Records for this exercise:
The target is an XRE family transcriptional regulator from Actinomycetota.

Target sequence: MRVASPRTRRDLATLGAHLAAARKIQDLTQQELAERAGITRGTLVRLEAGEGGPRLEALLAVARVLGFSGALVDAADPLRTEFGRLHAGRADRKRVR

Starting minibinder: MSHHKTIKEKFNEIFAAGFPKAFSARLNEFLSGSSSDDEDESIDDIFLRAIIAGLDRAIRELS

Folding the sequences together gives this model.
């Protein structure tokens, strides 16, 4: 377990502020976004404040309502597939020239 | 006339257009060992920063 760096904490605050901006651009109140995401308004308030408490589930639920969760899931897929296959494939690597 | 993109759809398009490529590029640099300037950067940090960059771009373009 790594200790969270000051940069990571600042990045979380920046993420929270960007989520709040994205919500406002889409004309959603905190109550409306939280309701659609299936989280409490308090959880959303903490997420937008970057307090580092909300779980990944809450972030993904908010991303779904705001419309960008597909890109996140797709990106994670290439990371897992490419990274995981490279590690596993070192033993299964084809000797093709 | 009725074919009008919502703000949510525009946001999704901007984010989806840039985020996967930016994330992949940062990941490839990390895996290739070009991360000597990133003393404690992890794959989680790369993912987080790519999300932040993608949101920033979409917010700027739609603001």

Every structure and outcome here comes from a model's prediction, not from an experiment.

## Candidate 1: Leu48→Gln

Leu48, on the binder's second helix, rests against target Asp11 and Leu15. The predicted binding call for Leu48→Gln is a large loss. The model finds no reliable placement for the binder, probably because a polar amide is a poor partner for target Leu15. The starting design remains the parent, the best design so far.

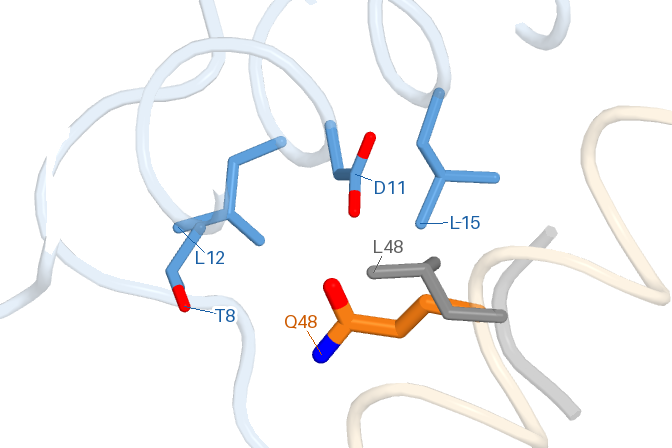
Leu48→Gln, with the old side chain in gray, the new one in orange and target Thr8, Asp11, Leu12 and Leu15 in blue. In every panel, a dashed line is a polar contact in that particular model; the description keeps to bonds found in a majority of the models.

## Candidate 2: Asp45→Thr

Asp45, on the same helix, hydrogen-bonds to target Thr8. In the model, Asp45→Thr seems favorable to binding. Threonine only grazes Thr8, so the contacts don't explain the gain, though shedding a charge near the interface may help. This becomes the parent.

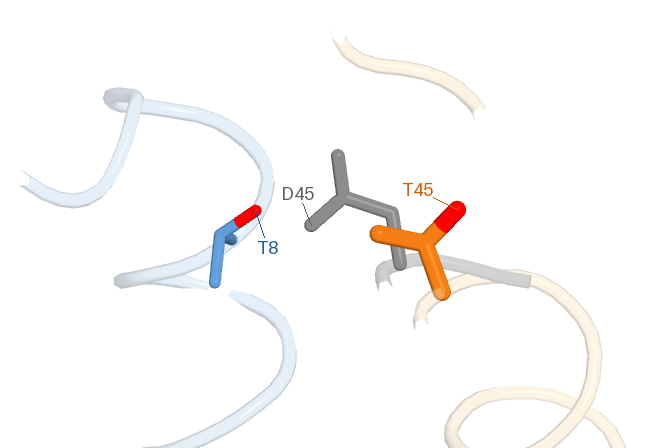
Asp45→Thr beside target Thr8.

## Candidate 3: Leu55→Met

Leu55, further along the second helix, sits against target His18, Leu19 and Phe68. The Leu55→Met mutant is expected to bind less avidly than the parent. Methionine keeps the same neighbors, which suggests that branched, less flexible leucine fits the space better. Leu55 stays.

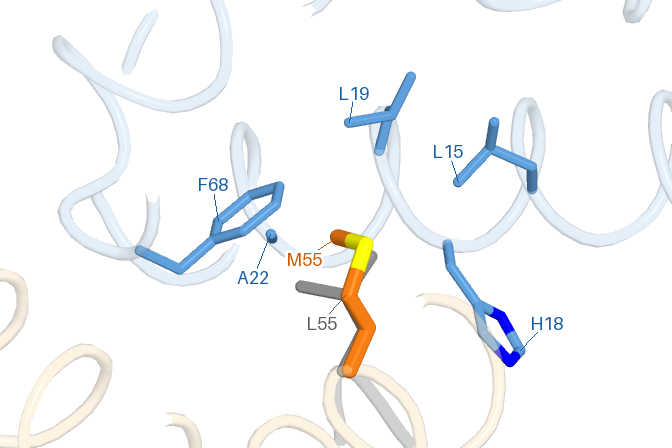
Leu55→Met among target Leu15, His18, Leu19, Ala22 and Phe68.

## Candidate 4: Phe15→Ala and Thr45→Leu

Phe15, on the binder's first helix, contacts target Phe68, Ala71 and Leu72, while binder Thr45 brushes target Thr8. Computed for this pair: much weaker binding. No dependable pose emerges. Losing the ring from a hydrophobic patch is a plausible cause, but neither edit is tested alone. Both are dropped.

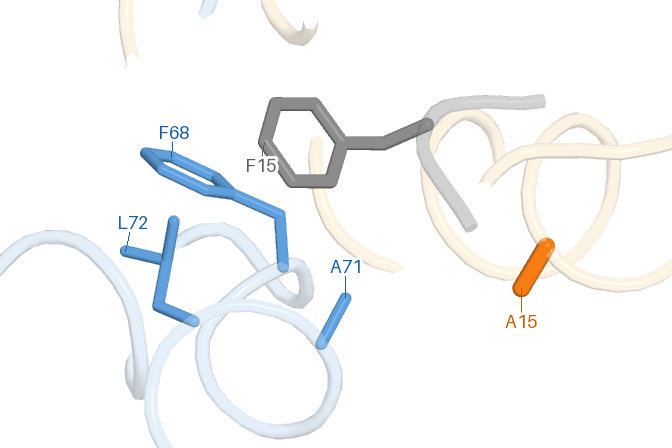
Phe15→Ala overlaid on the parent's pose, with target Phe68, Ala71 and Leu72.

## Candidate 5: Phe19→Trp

What to produce: Using the records above, repeat exactly the lines from the first one through the line with "Every structure and".

Exercise response:
The target is an XRE family transcriptional regulator from Actinomycetota.

Target sequence: MRVASPRTRRDLATLGAHLAAARKIQDLTQQELAERAGITRGTLVRLEAGEGGPRLEALLAVARVLGFSGALVDAADPLRTEFGRLHAGRADRKRVR

Starting minibinder: MSHHKTIKEKFNEIFAAGFPKAFSARLNEFLSGSSSDDEDESIDDIFLRAIIAGLDRAIRELS

Folding the sequences together gives this model.
């Protein structure tokens, strides 16, 4: 377990502020976004404040309502597939020239 | 006339257009060992920063 760096904490605050901006651009109140995401308004308030408490589930639920969760899931897929296959494939690597 | 993109759809398009490529590029640099300037950067940090960059771009373009 790594200790969270000051940069990571600042990045979380920046993420929270960007989520709040994205919500406002889409004309959603905190109550409306939280309701659609299936989280409490308090959880959303903490997420937008970057307090580092909300779980990944809450972030993904908010991303779904705001419309960008597909890109996140797709990106994670290439990371897992490419990274995981490279590690596993070192033993299964084809000797093709 | 009725074919009008919502703000949510525009946001999704901007984010989806840039985020996967930016994330992949940062990941490839990390895996290739070009991360000597990133003393404690992890794959989680790369993912987080790519999300932040993608949101920033979409917010700027739609603001």

Every structure and outcome here comes from a model's prediction, not from an experiment.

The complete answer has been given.